Commonhold originally meant a form of what is now called share-of-freehold, but with a requirement that all the leaseholders be members of an owners corporation. This was the subject of repeated backbencher parliamentary bills, which led to the Aldridge Committee of the mid-1980s.
Aldridge proposed:
- an owners body, comprising the owners of the flats in a block
- the flats could be owned on a freehold rather than a leasehold basis (this is a key departure from Rhys-Williams' schemes)
- that the freeholder not have a veto on conversion to commonhold, but instead be paid the fair market value for the land
And that is what commonhold is today, with various stipulations. However, in the context of the 1980s, there was no collective enfranchisement, which would only come in 1993. So for Aldridge, the conversion process involved leaseholder unanimity and no voice for the freeholder. Post 1993, leaseholders could enfranchise without commonhold conversion, meaning that commonhold must compete with share-of-freehold. It lost this competition badly and now it is to be given parasitic vitality through people being forced to use it.
Let's take a moment to examine how we got here step by step:
- structurally interdependent dwellings require mutually enforceable obligations
- positive obligations on freeholds are so problematic that the courts ignored Parliament's attempts to legislate to impose them
- government responded with long-running research projects into "land obligations"
- leasehold is compatible with positive obligations (e.g., making service charges, following block rules), so was in widespread use for flats
- however, leasehold is pathological without mutualisation of the underlying freehold
- so in the 1970s backbenchers tried to introduce compulsory mutualisation of willing blocks of leasehold flats, i.e. compulsory for the freeholder
- but in the 1980s, Aldridge proposes similarly mutual scheme with a statutory regime of *freehold* flat ownership with enforceable positive obligations, which the courts would not dare ignore; "commonhold" as a label from then on applies only to freehold-based flat ownership schemes
- in 1993, collective enfranchisement is introduced without providing for freehold ownership of individual flats by fixing the positive obligations issue; tens of thousands of blocks ultimately use it; there is no requirement for full mutualisation, leading to many partially mutualised blocks
- in 2002, commonhold is introduced in its current form, providing for enforceable positive covenants between freehold owners of flats
The original concept for full mutualisation became one of partial mutualisation.
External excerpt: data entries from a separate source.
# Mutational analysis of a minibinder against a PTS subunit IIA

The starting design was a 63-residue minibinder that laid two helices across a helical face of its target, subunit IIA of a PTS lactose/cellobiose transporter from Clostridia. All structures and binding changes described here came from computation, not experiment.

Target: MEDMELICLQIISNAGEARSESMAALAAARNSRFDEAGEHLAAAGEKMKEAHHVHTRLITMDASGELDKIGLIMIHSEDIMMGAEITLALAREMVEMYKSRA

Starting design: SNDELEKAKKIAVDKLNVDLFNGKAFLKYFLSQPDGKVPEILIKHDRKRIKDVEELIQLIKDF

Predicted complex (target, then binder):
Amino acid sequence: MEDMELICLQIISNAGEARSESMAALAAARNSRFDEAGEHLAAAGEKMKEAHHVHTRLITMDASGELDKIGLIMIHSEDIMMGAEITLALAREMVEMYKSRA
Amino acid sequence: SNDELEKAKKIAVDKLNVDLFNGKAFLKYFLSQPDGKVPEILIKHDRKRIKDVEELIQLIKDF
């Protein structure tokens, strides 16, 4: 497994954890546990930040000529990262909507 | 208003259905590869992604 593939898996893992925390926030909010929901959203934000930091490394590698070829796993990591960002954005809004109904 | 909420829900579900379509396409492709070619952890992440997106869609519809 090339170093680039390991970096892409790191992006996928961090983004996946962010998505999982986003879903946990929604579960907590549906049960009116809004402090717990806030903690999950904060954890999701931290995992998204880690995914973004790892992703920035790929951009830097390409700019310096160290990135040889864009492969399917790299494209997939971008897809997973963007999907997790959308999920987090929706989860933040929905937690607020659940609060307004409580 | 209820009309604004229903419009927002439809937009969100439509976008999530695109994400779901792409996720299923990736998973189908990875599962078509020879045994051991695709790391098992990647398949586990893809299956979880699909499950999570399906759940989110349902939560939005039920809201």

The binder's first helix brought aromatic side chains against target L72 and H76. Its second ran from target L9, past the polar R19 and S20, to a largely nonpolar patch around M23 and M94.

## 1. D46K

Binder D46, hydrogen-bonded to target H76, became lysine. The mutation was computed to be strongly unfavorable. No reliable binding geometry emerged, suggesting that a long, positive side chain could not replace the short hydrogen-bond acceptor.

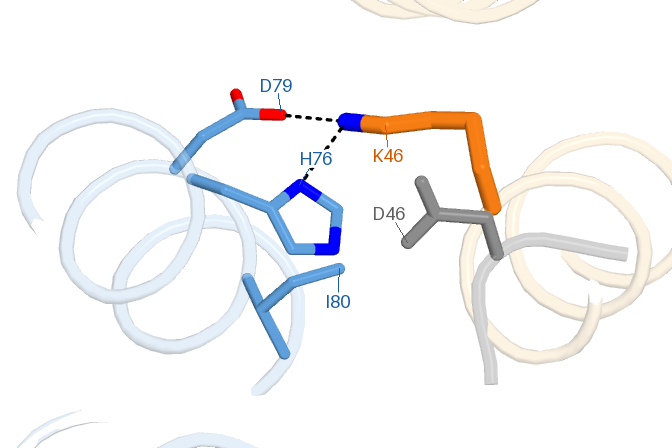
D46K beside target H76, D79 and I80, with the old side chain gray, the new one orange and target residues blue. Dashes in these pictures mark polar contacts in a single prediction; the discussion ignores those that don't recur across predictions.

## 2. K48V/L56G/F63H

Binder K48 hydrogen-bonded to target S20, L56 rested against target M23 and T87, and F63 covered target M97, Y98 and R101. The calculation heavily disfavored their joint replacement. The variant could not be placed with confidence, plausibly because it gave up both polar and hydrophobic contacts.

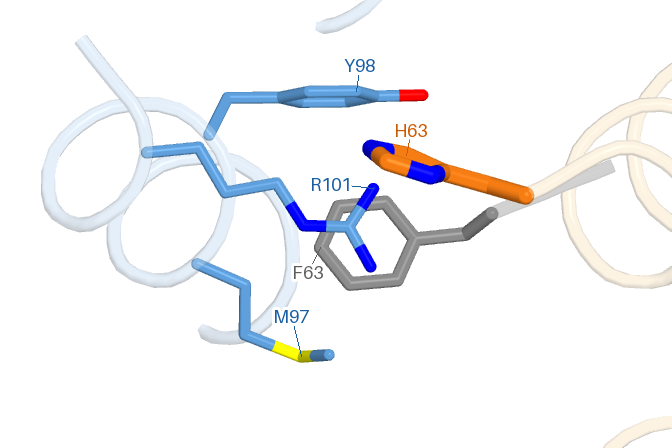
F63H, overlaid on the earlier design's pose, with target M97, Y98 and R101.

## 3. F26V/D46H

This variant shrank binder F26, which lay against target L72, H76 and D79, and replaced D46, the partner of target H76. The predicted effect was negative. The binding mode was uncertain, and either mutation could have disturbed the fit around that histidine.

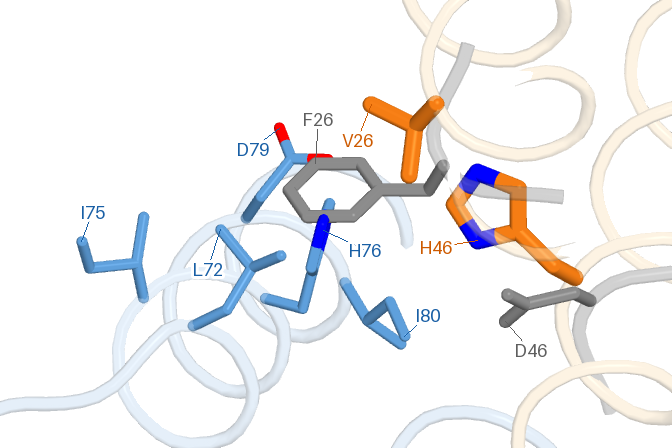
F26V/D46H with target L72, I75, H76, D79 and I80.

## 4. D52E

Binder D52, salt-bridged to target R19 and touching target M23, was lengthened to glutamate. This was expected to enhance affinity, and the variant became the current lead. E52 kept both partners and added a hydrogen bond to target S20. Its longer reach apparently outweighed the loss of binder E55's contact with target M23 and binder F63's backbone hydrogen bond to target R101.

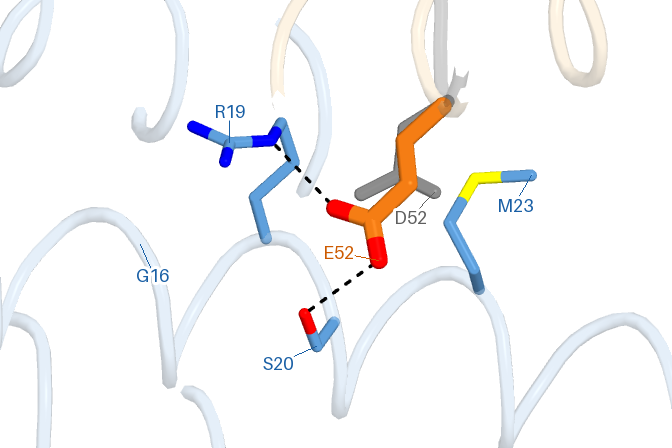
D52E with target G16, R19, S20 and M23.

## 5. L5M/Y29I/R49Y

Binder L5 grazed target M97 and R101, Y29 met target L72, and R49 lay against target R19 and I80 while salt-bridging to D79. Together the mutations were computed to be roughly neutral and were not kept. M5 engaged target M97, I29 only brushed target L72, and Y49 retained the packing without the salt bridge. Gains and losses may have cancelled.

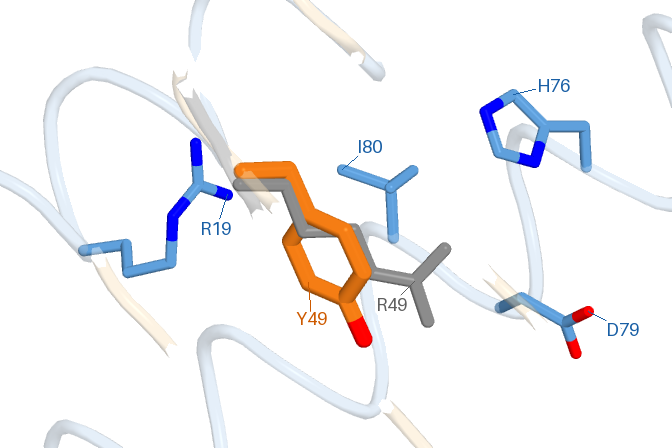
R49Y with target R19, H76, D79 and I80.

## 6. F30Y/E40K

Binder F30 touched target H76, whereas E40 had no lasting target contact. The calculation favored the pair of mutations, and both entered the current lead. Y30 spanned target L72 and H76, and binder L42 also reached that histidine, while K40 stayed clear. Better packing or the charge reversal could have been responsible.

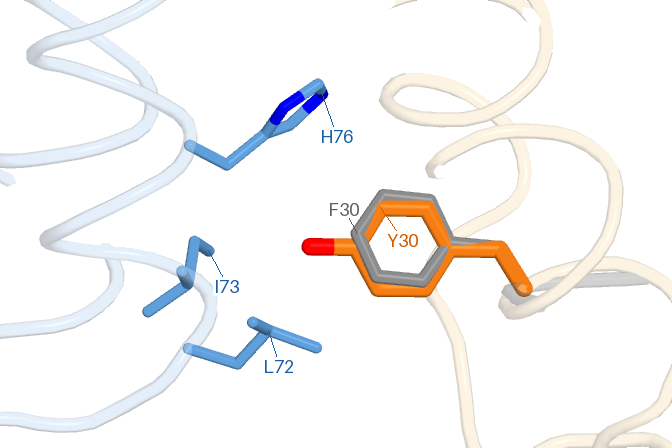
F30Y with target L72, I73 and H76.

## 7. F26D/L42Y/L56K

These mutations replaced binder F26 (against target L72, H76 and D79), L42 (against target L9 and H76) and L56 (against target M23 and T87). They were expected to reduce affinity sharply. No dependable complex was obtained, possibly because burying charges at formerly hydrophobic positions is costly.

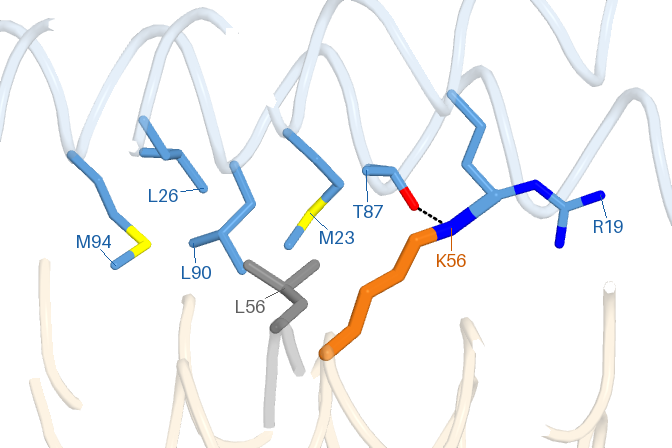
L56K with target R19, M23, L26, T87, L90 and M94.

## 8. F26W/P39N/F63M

In both cases, Fair Market Value had to be paid to the outgoing freeholder.
This raised the question how FMV was to be ascertained, and the problem that the best way of finding out was to wait for the freeholder to sell on the asset, and grant leaseholders an option to pre-empt the sale at that price. But that took the timing of the action out of the hands of leaseholders, and therefore 100% consent could not be relied upon for exercising such an option. This was enacted in the 1987 legislation, and this set the pattern for the 1993 law allowing a subset of a block's leaseholders to initiate the process at a time of their own choosing, if they paid both sides' costs in calculating FMV.
The partially mutualised blocks are a sort of hybrid that remains to this day, complicating reform efforts.